What are tracking cookies? begins by briefly explaining what third-party cookies are, where they come from and what functions they perform for marketers. It highlights how data taken from the cookies is used by advertising syndicates to form behavioral profiles and target web-ads at the user.
“Accepting tracking cookies is rather like putting a sign up on your front door that tells salespeople what you are in to,” says idcloak’s Welles. “Understandably, some people don’t want that information in the hands of every business or government that will pay for it.”
The article leads on to a simple explanation of how users may refuse third-party cookies – by turning off third-party cookie permissions in their browser’s settings, “The problem is not how difficult it is to deactivate tracking cookies, it’s about knowing enough to want to do so.”
Asked about idcloak’s motivation to raise awareness on the issue of cookie-based tracking, Welles says it is a wider concern: “One mistake people tend to make is looking at privacy violations in isolated terms when the truth of the matter is that our data is regularly cross-referenced, repackaged, swapped, stolen and distributed.”
“The result is that more information about our inner lives ends up online than we would tell even our closest companions. This situation has occurred because our data has considerable value to various groups while we do very little to keep it from them. Behavioral tracking is just a small part of a much larger issue; one that our company is doing its best to address.”

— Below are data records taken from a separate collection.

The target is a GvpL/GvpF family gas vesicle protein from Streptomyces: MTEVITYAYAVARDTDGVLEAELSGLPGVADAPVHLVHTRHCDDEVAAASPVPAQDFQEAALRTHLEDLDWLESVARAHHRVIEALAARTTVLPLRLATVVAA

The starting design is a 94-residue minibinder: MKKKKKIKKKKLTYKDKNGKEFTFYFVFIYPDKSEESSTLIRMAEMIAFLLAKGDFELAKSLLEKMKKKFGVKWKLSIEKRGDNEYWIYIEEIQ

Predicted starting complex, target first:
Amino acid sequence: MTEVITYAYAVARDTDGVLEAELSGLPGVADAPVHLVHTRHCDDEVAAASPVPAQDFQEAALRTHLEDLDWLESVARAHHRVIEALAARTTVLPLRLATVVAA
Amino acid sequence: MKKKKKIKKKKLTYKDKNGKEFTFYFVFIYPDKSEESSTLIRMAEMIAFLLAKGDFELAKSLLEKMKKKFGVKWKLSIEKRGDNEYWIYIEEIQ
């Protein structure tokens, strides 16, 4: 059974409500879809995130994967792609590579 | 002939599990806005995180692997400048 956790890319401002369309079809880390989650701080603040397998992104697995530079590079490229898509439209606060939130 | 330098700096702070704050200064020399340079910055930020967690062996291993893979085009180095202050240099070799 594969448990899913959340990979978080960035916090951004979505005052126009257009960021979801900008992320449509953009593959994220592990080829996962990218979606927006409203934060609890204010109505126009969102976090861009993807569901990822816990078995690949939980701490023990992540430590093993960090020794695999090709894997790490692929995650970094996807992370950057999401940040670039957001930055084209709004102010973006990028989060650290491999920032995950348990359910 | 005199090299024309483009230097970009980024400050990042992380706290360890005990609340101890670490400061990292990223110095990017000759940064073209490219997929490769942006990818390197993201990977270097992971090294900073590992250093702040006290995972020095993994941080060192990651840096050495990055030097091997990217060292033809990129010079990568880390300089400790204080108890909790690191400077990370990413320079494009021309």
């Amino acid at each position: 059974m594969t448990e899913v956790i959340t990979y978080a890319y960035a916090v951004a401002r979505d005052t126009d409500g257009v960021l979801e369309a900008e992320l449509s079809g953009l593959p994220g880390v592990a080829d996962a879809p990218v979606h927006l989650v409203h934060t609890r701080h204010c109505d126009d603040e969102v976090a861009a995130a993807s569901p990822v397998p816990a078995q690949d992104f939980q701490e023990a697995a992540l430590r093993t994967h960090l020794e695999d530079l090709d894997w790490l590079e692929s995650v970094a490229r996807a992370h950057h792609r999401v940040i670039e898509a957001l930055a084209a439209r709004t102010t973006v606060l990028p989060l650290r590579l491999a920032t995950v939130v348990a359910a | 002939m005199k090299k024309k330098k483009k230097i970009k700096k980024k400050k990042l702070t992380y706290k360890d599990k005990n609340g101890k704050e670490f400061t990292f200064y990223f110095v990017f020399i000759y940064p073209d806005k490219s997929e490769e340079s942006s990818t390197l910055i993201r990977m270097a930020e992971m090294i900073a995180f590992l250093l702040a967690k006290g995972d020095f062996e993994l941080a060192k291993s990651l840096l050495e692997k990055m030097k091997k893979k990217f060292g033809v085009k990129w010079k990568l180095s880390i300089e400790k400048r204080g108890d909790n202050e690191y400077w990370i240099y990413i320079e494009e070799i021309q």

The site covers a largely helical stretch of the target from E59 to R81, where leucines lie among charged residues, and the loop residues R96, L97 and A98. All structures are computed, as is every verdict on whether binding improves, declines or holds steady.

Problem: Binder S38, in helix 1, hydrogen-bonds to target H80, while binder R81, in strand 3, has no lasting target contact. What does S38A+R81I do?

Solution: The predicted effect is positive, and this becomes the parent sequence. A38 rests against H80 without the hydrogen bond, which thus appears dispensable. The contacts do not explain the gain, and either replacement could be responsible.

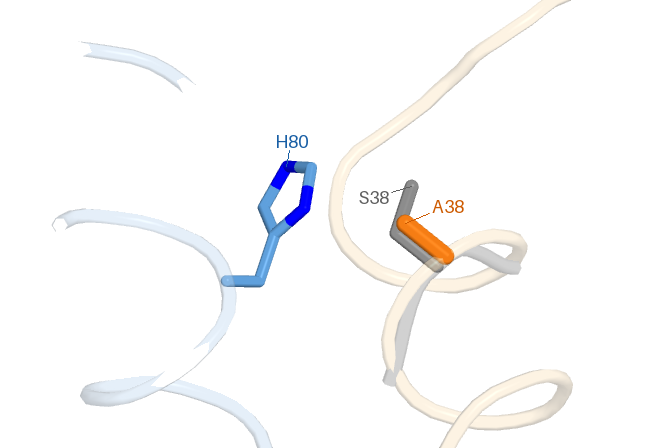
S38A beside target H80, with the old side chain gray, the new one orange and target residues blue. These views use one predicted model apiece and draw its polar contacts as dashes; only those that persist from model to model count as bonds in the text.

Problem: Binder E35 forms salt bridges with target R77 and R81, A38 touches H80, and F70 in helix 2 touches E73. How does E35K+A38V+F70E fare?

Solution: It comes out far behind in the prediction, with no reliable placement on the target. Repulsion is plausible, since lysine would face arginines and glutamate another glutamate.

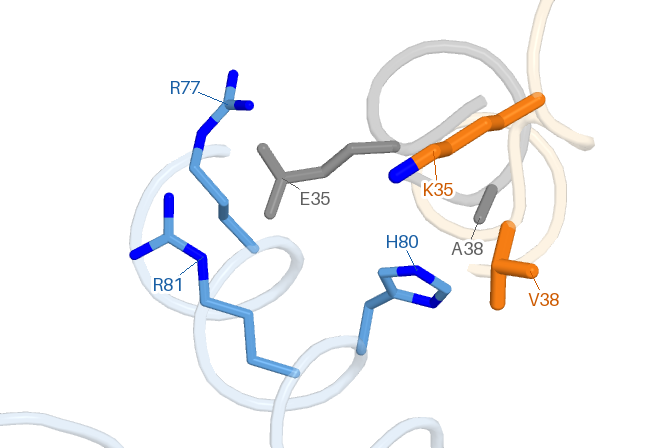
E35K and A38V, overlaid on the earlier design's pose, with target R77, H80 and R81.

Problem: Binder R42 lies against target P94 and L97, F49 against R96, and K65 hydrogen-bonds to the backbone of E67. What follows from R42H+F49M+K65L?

idcloak is itself a developer of online anonymity services, but Welles insists that privacy protection cannot be limited to a single-edged solution. “In the same way data is collected from different sources, privacy protection also needs to be multi-faceted. We offer several means of how to hide IP address or encrypt an internet connection, but users need to be aware of the other ways they are freely exposing their data. They must close off those avenues as well.”
idcloak Technologies is a Dallas-based provider of proxy services, including the recently released Anon Proxy List – a live database of free servers that mask users’ identity and location when they connect to the internet. The company’s flagship service, an internet VPN, is billed for an early September 2013 release.